» YOUR INSTRUCTIONS
Exactly the lines from the start of the data through the line containing "The starting design" should be output, with both ends kept and nothing added.

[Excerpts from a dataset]
◆ ◆ ◆ ◆ ◆
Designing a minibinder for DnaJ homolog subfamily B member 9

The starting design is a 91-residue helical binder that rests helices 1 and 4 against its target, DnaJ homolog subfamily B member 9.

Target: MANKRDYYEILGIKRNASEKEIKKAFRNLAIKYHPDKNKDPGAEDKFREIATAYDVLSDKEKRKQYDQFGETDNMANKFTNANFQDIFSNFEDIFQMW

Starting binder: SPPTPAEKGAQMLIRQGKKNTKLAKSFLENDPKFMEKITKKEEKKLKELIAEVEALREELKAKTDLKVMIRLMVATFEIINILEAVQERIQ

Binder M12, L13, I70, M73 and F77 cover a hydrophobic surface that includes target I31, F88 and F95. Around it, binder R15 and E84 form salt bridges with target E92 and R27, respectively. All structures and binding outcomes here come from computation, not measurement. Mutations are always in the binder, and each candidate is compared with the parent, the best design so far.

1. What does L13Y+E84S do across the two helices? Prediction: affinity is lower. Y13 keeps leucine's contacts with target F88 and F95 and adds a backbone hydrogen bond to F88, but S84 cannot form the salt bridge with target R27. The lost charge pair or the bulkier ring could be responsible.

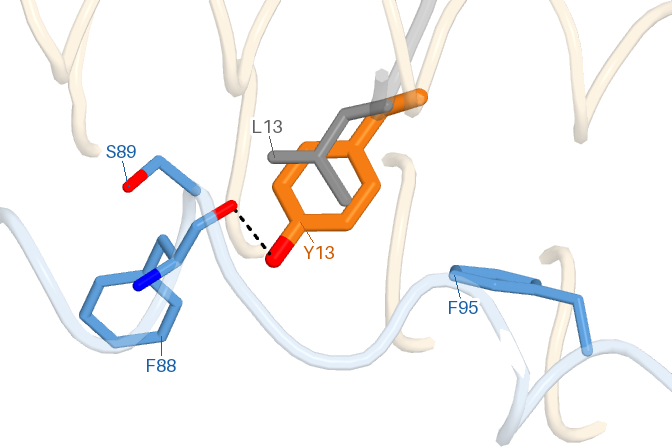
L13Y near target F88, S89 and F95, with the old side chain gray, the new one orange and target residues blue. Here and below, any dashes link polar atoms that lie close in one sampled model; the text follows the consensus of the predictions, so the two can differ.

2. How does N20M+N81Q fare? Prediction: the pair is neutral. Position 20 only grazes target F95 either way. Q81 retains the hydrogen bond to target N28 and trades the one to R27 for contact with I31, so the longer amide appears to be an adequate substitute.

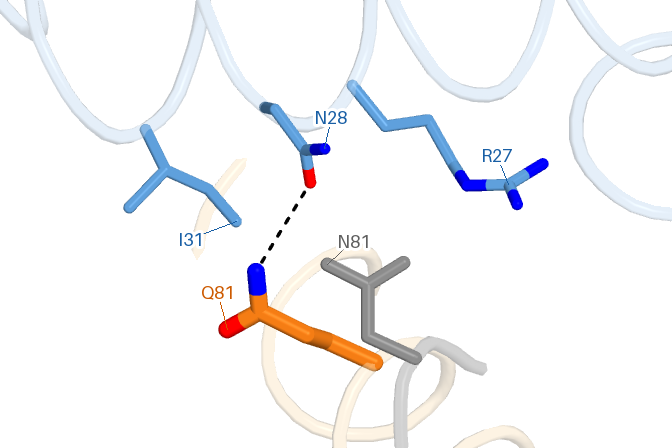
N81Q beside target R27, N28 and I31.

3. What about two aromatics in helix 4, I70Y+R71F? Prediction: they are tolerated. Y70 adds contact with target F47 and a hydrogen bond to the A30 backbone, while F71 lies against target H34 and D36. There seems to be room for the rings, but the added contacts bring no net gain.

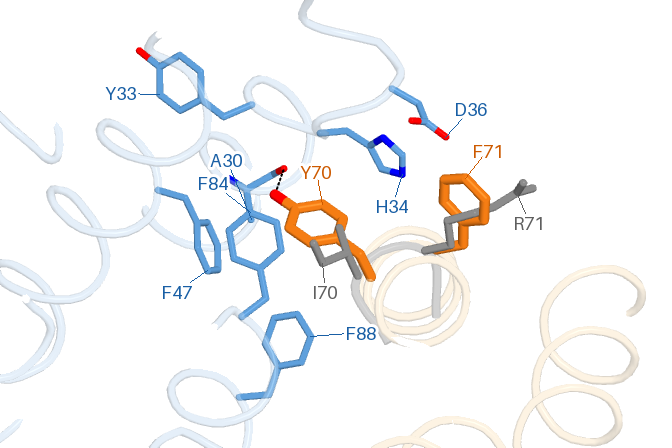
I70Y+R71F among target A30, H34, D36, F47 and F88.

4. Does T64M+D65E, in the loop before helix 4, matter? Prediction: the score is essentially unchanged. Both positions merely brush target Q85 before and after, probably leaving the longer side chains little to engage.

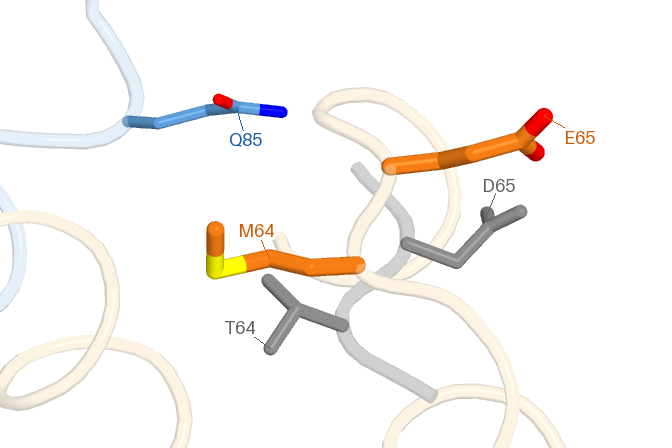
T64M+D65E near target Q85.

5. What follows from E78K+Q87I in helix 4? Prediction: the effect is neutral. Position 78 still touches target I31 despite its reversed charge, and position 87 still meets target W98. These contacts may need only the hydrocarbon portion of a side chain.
◆ ◆ ◆ ◆ ◆
» SOLUTION TO THE PROBLEM
Designing a minibinder for DnaJ homolog subfamily B member 9

The starting design is a 91-residue helical binder that rests helices 1 and 4 against its target, DnaJ homolog subfamily B member 9.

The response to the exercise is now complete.